### MATERIALS PROVIDED ###

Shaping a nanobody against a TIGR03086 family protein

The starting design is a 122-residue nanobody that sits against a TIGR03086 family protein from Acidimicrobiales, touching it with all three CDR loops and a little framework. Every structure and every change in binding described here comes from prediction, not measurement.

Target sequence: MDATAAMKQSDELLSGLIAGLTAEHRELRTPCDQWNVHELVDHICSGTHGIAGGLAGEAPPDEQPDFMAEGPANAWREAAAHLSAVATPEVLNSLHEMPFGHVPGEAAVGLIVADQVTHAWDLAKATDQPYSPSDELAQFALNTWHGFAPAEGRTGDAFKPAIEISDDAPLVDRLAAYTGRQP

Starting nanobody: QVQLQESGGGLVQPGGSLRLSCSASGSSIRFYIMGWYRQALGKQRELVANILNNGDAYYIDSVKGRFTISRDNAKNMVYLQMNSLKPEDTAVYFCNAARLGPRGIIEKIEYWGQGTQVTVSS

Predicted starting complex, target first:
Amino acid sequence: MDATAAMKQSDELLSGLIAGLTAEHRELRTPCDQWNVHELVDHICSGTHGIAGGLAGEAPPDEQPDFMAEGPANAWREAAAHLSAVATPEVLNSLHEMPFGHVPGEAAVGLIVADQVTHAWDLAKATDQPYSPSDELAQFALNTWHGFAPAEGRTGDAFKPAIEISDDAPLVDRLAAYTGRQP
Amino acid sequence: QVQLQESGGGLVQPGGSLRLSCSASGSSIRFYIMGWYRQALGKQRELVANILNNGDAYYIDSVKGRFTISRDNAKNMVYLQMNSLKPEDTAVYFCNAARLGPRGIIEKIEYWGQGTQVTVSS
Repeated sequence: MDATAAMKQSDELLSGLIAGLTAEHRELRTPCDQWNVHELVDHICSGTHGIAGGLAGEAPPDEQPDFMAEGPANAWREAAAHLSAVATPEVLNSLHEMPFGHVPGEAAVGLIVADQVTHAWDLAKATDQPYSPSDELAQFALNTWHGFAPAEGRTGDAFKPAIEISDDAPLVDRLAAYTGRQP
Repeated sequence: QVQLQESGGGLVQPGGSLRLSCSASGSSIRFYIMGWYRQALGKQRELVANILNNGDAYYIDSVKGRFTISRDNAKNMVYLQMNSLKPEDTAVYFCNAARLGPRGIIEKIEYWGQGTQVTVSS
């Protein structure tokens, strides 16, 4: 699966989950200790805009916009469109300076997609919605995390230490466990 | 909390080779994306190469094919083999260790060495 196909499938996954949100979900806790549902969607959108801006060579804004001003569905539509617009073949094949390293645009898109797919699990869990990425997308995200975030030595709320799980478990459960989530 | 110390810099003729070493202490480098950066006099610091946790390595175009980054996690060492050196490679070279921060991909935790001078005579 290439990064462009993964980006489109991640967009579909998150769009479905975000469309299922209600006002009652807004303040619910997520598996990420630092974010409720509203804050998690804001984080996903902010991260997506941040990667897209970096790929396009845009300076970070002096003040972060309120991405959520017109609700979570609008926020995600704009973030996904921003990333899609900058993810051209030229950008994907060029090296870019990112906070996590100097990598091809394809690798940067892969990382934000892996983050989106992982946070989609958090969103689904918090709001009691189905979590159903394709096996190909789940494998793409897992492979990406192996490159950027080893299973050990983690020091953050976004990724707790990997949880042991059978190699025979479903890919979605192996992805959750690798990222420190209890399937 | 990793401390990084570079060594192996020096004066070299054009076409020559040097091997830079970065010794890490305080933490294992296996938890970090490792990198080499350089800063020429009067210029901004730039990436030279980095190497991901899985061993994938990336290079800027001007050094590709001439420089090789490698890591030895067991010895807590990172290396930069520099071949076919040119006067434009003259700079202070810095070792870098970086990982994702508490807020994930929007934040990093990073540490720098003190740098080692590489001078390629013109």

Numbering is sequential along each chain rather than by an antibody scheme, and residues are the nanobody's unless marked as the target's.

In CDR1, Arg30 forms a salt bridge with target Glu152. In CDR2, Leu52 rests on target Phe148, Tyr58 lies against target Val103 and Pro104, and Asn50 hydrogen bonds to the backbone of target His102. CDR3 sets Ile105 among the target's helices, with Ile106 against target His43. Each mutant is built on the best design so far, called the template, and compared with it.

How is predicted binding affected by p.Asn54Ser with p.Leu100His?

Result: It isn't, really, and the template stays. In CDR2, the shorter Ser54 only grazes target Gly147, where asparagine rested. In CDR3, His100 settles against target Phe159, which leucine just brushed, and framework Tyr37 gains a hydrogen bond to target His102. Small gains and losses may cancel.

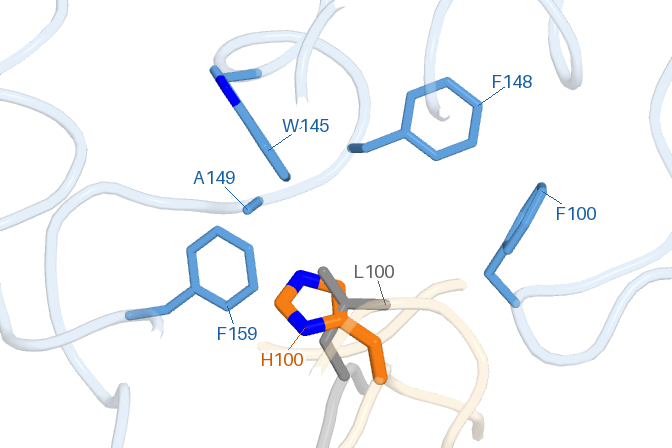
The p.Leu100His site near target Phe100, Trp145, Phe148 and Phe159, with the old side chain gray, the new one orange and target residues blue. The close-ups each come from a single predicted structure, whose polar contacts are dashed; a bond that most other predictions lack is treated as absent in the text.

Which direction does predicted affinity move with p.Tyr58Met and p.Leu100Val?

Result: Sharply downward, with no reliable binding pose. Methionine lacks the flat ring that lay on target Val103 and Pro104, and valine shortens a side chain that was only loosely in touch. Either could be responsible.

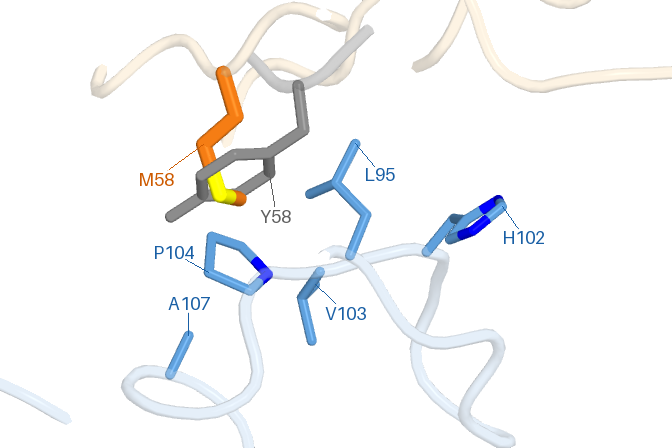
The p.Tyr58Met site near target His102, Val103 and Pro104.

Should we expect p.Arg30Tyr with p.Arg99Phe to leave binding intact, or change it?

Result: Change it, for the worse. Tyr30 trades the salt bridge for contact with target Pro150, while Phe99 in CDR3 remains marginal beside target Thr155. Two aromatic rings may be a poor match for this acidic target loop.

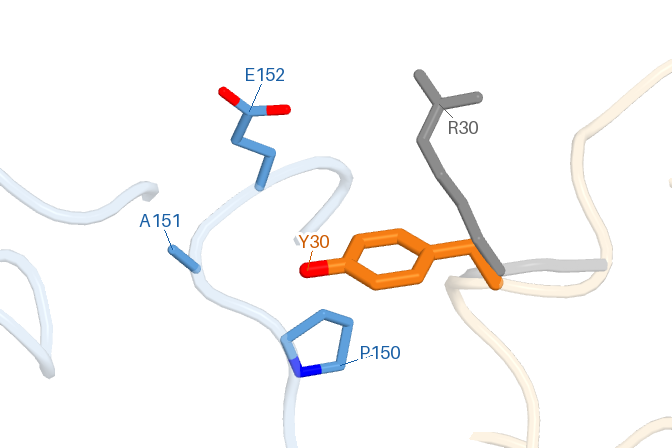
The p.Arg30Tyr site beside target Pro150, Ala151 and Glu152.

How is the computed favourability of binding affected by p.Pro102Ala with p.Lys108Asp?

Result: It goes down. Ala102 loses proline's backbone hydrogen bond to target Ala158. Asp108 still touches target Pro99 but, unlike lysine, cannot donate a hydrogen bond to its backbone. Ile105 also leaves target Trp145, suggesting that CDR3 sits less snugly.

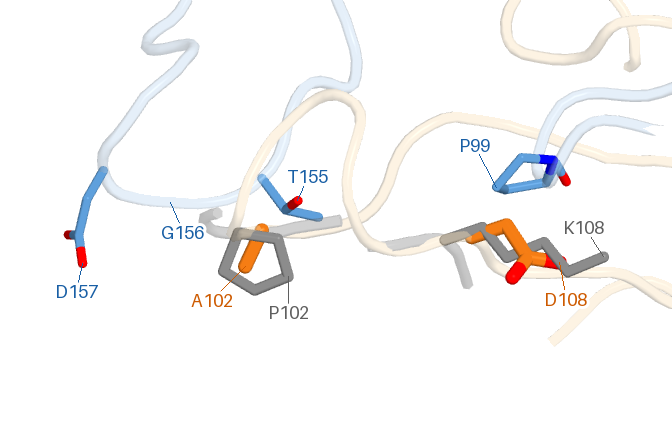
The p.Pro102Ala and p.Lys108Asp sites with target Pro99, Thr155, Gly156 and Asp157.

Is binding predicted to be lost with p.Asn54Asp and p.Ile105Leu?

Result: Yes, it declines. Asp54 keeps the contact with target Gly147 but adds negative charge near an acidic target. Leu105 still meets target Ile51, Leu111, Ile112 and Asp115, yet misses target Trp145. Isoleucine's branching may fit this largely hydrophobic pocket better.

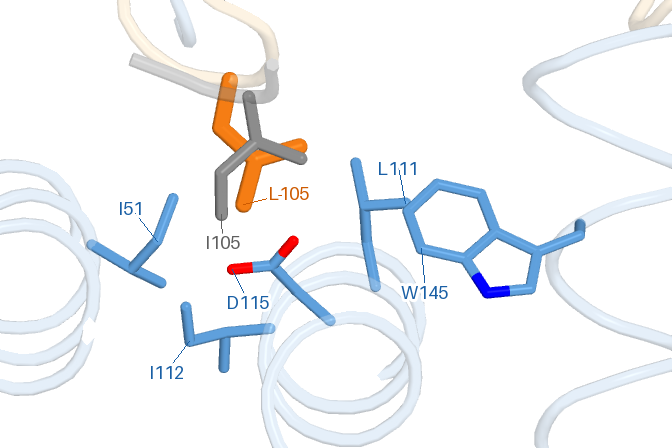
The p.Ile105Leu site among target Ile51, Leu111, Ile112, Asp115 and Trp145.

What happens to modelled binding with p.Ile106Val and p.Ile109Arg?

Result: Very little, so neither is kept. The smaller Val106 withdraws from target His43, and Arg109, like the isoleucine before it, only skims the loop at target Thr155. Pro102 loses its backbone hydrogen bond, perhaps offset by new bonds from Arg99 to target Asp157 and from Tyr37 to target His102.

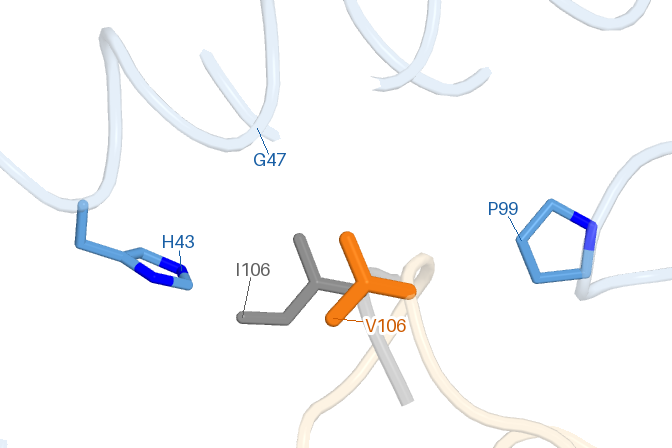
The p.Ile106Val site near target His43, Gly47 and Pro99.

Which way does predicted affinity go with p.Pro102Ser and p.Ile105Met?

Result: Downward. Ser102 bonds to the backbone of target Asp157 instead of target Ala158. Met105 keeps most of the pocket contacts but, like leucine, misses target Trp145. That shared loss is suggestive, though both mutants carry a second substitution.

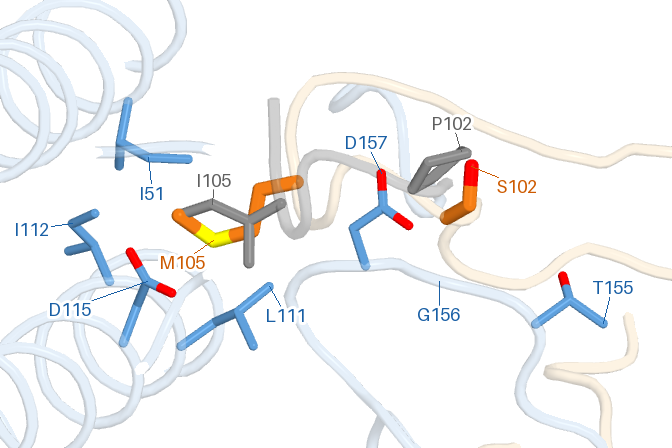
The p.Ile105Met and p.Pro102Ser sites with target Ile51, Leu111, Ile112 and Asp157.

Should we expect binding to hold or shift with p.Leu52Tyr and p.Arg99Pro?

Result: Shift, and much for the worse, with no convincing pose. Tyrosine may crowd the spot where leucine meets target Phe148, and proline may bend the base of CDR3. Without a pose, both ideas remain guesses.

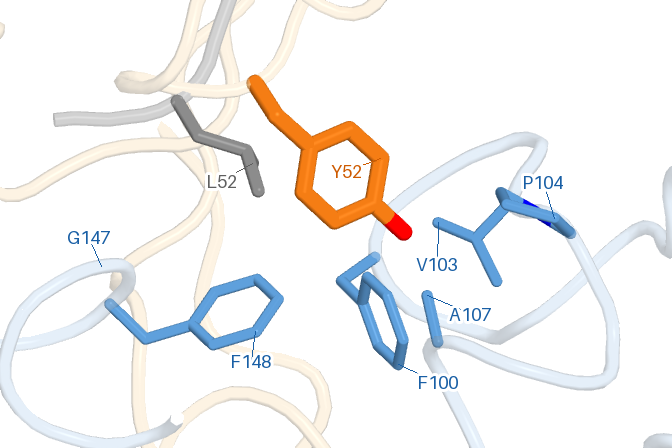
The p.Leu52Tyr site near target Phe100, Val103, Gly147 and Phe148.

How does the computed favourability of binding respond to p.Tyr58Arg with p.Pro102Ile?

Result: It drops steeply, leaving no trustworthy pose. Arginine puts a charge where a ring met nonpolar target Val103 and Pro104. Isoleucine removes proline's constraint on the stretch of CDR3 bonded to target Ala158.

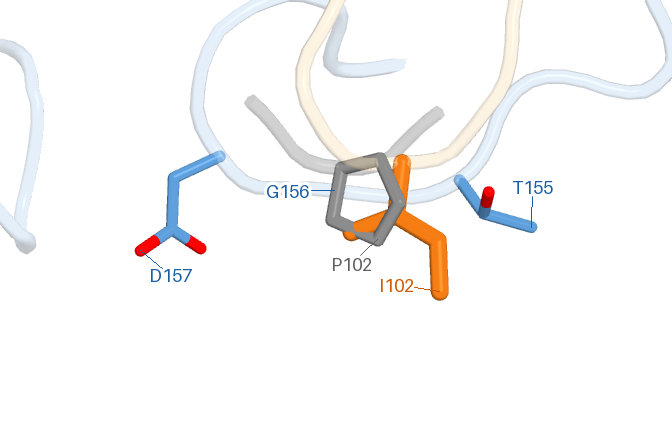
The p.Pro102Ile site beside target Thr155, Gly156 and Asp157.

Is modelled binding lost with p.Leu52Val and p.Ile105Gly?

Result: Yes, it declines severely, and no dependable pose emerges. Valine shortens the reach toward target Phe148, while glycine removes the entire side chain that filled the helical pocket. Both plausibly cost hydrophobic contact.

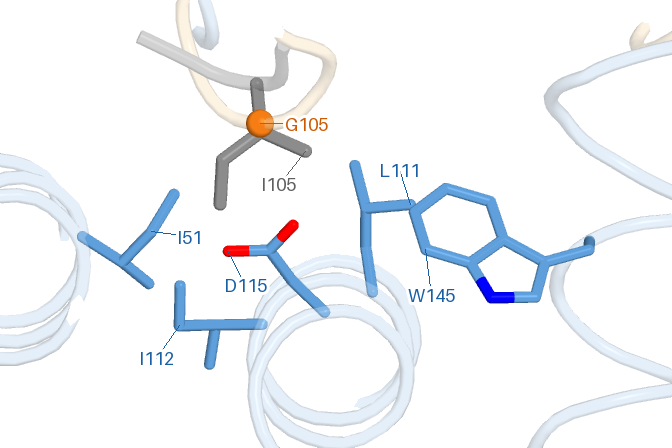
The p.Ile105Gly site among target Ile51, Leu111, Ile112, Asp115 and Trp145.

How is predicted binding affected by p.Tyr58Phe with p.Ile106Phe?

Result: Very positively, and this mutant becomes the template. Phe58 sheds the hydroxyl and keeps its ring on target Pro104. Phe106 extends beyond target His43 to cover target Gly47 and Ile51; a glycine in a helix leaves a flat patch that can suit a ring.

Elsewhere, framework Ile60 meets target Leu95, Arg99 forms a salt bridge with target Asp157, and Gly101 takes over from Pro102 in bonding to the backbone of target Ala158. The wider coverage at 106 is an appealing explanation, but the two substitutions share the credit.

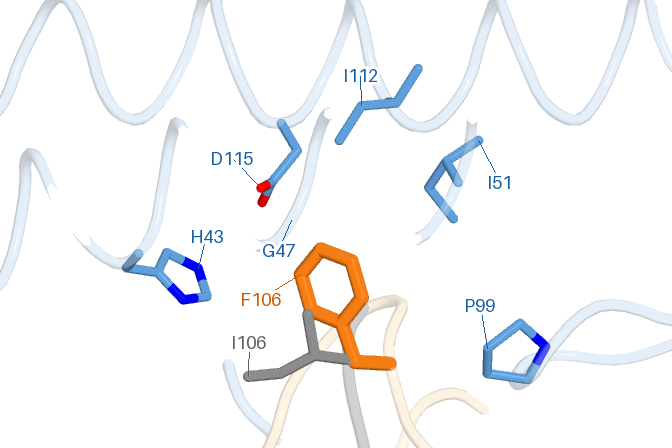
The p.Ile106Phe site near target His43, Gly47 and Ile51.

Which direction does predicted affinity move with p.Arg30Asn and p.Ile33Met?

###
### MATERIALS PROVIDED ###

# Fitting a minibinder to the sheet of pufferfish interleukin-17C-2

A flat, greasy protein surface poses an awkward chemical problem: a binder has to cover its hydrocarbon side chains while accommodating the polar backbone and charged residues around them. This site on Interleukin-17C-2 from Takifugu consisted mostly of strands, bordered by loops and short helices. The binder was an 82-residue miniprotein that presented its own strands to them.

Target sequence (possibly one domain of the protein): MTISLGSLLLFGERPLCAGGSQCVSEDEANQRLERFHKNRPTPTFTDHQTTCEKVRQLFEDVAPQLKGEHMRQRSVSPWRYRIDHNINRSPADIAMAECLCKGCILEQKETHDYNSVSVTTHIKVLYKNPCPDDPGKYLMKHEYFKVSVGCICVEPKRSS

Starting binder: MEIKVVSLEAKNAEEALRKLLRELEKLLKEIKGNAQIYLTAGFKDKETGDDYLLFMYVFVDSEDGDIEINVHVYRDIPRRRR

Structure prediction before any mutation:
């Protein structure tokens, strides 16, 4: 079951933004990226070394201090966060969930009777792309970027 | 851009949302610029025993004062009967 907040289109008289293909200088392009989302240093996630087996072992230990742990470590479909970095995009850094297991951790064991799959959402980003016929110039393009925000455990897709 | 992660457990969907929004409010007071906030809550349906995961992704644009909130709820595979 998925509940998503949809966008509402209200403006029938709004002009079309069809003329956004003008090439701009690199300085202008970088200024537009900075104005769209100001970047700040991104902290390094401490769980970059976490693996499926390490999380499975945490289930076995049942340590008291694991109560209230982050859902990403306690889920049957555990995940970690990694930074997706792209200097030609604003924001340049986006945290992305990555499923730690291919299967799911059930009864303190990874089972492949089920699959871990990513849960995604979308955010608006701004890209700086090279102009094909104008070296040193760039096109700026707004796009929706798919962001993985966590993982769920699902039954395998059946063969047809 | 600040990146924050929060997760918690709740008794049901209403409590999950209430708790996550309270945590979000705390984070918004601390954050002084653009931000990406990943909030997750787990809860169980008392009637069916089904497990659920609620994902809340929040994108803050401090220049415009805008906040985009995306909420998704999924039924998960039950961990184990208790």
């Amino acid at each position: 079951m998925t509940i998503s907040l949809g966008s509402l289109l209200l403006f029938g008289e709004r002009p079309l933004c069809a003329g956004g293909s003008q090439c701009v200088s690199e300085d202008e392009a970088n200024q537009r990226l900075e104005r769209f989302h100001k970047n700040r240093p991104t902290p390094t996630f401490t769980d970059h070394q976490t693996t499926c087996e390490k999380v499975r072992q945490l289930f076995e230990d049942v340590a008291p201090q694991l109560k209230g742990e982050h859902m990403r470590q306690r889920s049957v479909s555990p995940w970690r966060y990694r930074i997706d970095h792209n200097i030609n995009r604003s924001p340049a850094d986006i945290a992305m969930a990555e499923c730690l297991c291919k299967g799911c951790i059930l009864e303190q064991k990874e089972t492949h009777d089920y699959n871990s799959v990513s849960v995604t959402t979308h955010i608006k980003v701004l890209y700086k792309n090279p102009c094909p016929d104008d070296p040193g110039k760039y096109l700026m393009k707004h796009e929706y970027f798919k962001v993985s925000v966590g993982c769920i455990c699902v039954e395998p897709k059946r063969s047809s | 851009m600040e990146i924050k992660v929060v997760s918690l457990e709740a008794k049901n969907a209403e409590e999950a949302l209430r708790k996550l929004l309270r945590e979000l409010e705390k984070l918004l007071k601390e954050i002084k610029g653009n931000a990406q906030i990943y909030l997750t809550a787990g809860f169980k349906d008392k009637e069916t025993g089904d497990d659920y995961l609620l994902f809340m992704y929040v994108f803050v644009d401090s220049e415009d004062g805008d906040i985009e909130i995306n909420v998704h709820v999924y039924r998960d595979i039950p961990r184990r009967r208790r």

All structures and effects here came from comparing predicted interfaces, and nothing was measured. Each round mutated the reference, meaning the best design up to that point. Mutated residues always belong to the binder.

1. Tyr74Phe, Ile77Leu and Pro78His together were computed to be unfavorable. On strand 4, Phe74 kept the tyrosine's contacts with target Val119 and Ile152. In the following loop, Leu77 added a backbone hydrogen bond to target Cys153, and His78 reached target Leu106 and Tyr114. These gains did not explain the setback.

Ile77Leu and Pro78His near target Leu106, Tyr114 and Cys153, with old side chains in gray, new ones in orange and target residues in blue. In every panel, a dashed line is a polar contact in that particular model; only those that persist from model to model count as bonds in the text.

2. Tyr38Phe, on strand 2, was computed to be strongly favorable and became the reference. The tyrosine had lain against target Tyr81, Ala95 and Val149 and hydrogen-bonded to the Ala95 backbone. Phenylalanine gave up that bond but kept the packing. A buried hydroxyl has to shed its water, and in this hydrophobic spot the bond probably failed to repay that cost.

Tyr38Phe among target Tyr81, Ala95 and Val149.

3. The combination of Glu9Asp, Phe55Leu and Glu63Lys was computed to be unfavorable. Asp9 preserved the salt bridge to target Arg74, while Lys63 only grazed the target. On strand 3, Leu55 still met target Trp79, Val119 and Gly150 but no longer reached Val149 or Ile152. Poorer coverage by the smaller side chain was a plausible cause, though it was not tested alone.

###

> DIRECTIONS FOR THIS TASK: In the records above, find the line containing "Result: It goes" and the line containing "Is binding predicted", then give both of them again word for word along with every line between. Omit any pictures.

> TASK RESPONSE:
Result: It goes down. Ala102 loses proline's backbone hydrogen bond to target Ala158. Asp108 still touches target Pro99 but, unlike lysine, cannot donate a hydrogen bond to its backbone. Ile105 also leaves target Trp145, suggesting that CDR3 sits less snugly.

The p.Pro102Ala and p.Lys108Asp sites with target Pro99, Thr155, Gly156 and Asp157.

Is binding predicted to be lost with p.Asn54Asp and p.Ile105Leu?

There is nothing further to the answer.